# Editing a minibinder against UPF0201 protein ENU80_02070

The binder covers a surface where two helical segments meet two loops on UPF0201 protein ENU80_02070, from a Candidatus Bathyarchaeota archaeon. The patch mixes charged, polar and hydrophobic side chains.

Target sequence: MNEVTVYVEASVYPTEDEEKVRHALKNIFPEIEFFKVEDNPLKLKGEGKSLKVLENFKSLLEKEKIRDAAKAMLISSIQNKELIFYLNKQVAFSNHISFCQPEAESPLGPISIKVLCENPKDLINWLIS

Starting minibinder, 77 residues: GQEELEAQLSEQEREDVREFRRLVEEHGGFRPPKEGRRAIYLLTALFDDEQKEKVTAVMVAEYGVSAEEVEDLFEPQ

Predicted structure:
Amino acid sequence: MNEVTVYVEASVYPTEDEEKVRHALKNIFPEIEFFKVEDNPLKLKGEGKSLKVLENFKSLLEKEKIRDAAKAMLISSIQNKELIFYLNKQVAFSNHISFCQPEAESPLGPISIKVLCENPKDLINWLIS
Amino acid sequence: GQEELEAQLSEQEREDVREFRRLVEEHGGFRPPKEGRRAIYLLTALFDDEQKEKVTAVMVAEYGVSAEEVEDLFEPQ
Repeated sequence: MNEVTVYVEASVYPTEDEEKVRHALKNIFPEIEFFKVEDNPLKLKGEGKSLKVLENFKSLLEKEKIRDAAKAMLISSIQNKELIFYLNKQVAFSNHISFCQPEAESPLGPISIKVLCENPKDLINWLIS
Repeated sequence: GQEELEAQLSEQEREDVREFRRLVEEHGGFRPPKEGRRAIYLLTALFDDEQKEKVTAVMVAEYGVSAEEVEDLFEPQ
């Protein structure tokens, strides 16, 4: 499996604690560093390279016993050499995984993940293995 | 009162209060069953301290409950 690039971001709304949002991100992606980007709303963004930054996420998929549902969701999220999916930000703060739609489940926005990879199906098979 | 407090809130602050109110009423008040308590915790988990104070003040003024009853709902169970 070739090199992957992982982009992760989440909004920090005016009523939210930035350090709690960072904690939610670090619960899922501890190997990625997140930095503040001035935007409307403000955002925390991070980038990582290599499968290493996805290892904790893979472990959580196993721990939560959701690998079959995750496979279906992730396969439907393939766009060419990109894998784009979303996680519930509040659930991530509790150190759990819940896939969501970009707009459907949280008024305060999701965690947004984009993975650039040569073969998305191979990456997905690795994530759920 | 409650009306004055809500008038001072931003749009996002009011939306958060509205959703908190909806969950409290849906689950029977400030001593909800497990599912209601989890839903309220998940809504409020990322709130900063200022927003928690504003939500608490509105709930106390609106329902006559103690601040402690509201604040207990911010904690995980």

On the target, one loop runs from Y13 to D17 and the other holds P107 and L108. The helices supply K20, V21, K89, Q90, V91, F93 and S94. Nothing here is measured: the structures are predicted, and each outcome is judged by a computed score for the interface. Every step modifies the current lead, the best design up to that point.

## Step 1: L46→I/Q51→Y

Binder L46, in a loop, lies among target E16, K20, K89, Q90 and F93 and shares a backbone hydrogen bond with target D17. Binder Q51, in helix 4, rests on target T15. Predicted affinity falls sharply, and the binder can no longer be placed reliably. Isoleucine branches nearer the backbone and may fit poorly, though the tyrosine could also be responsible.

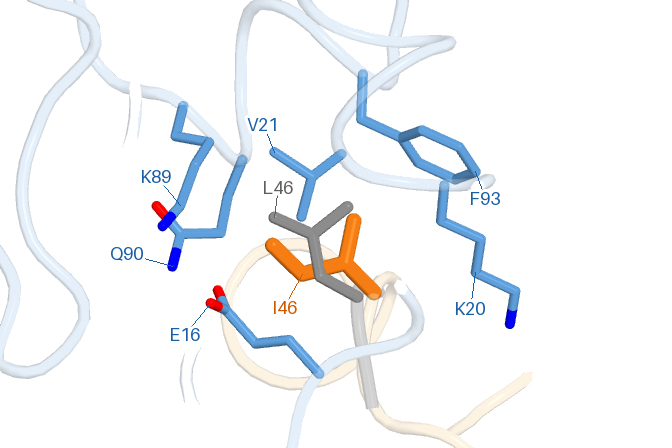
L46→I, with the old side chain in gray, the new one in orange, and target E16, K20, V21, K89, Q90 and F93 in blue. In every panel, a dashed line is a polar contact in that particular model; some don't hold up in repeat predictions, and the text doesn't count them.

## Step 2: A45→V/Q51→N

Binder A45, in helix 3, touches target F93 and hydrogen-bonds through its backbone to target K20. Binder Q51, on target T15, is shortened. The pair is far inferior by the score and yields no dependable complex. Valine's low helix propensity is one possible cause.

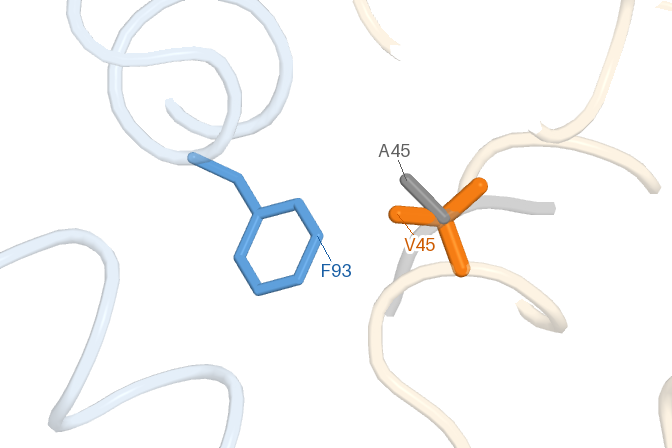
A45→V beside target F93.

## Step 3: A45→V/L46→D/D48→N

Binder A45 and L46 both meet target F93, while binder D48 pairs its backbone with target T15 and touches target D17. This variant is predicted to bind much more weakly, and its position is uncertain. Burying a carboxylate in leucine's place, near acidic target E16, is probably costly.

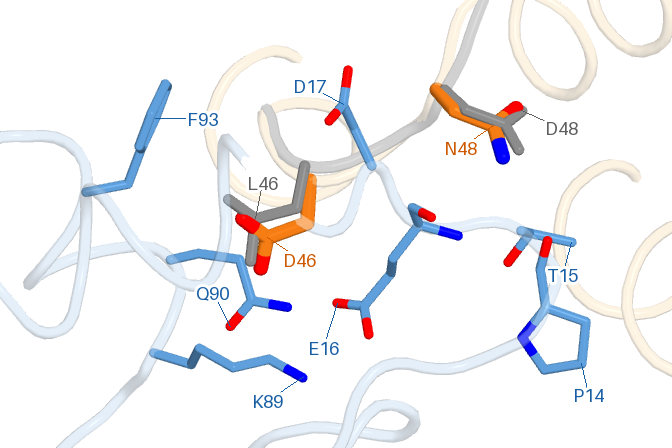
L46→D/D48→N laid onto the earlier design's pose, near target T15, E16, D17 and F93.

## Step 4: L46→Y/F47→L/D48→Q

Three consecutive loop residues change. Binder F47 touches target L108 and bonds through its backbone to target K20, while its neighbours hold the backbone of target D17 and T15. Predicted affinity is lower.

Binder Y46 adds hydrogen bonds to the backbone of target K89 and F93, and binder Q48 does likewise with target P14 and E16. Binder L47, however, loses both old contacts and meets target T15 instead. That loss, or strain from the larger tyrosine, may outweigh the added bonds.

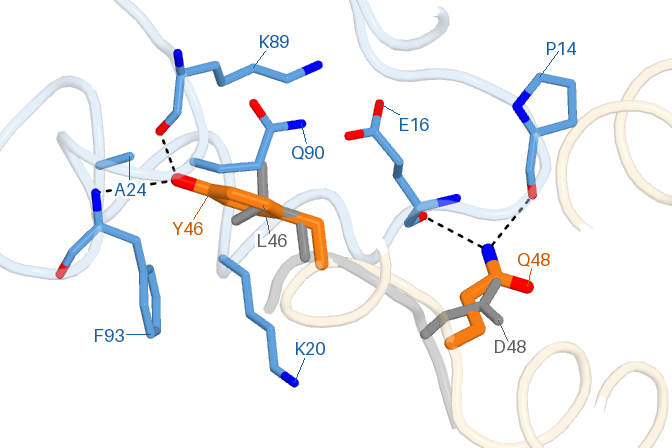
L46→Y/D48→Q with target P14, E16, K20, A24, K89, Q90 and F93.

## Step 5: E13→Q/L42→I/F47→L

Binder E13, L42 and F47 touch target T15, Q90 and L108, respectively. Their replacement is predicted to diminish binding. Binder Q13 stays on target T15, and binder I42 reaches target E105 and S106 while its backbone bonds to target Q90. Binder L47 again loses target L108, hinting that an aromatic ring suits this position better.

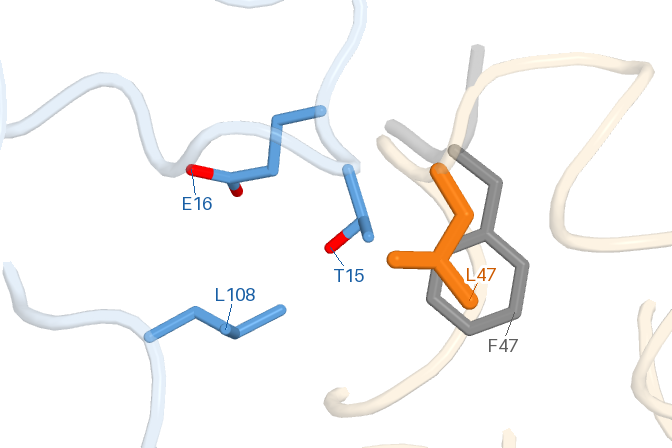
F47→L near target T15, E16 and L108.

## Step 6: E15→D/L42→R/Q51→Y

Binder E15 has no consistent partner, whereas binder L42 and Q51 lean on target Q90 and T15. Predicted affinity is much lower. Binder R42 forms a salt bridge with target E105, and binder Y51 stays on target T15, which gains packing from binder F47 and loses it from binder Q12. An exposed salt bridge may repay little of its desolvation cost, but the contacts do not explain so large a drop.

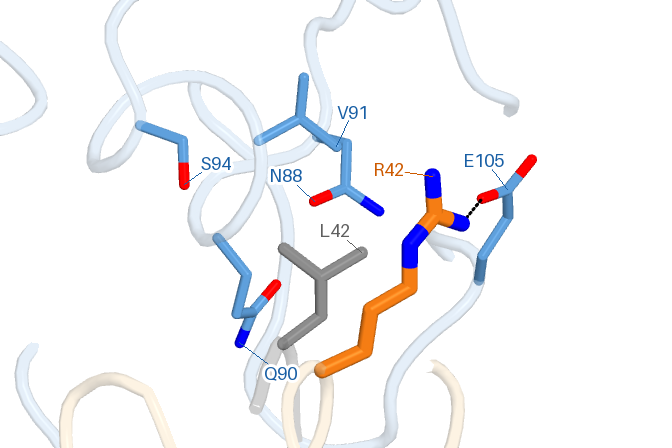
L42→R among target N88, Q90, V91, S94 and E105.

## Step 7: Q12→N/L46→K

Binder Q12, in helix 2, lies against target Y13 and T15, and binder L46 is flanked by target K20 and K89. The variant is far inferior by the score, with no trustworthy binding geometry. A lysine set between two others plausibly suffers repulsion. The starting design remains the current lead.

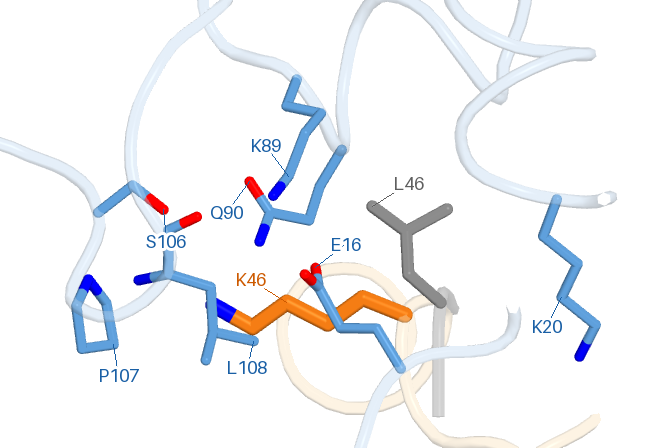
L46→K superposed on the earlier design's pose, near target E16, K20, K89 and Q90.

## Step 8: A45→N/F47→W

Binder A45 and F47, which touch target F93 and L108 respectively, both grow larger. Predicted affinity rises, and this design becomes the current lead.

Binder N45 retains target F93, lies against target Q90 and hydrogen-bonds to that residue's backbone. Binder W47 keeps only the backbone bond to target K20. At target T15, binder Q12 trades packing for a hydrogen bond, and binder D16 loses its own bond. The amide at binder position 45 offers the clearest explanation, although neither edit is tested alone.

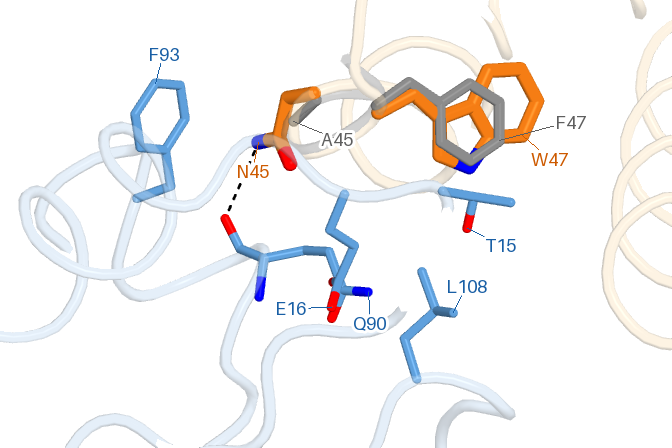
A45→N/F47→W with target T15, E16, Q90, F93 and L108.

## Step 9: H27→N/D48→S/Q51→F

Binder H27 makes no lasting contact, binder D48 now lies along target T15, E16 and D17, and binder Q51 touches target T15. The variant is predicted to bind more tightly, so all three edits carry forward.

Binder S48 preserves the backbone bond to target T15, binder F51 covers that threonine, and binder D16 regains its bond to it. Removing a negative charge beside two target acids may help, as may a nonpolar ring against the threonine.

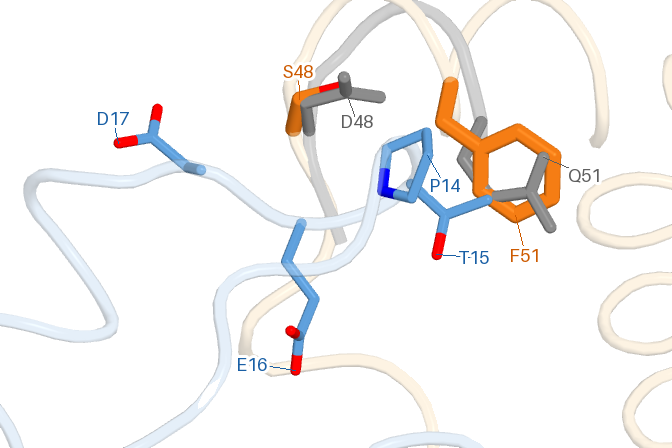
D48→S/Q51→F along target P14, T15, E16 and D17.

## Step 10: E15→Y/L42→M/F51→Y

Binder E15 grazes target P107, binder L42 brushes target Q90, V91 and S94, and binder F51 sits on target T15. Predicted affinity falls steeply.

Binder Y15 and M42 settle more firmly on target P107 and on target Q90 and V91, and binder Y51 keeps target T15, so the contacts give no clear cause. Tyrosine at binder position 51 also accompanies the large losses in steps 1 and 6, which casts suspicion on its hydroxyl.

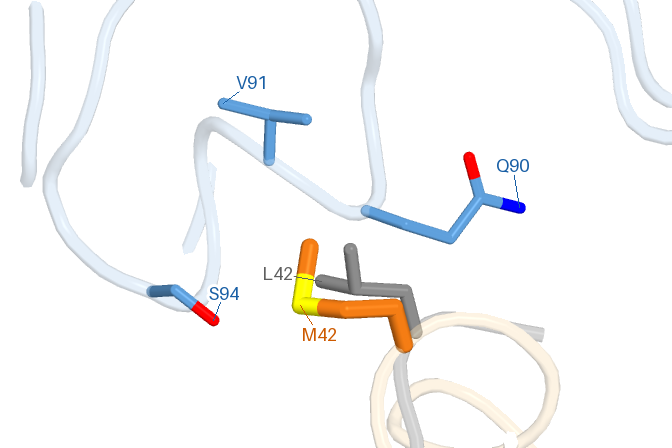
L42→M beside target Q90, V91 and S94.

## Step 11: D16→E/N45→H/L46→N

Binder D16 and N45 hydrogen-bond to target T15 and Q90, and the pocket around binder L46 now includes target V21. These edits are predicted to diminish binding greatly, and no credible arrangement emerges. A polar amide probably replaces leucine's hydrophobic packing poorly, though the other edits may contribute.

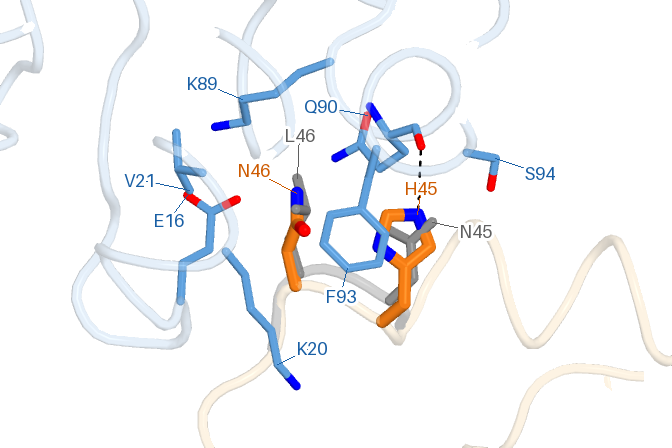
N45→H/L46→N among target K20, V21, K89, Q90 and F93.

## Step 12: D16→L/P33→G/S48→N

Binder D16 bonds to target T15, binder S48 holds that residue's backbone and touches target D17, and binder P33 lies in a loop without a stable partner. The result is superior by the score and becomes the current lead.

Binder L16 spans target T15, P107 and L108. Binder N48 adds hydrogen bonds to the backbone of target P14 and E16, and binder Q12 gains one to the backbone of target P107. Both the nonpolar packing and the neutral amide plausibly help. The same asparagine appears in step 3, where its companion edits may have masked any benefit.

══════════════════════════════

WORK ITEM -> Print, exactly and with no pictures, the lines of the listing above starting at the one that has "## Step 8: A45→N/F47→W" and ending at the one that has "## Step 11: D16→E/N45→H/L46→N", both included.

RESULT FOR THIS TASK ->
## Step 8: A45→N/F47→W

Binder A45 and F47, which touch target F93 and L108 respectively, both grow larger. Predicted affinity rises, and this design becomes the current lead.

Binder N45 retains target F93, lies against target Q90 and hydrogen-bonds to that residue's backbone. Binder W47 keeps only the backbone bond to target K20. At target T15, binder Q12 trades packing for a hydrogen bond, and binder D16 loses its own bond. The amide at binder position 45 offers the clearest explanation, although neither edit is tested alone.

A45→N/F47→W with target T15, E16, Q90, F93 and L108.

## Step 9: H27→N/D48→S/Q51→F

Binder H27 makes no lasting contact, binder D48 now lies along target T15, E16 and D17, and binder Q51 touches target T15. The variant is predicted to bind more tightly, so all three edits carry forward.

Binder S48 preserves the backbone bond to target T15, binder F51 covers that threonine, and binder D16 regains its bond to it. Removing a negative charge beside two target acids may help, as may a nonpolar ring against the threonine.

D48→S/Q51→F along target P14, T15, E16 and D17.

## Step 10: E15→Y/L42→M/F51→Y

Binder E15 grazes target P107, binder L42 brushes target Q90, V91 and S94, and binder F51 sits on target T15. Predicted affinity falls steeply.

Binder Y15 and M42 settle more firmly on target P107 and on target Q90 and V91, and binder Y51 keeps target T15, so the contacts give no clear cause. Tyrosine at binder position 51 also accompanies the large losses in steps 1 and 6, which casts suspicion on its hydroxyl.

L42→M beside target Q90, V91 and S94.

## Step 11: D16→E/N45→H/L46→N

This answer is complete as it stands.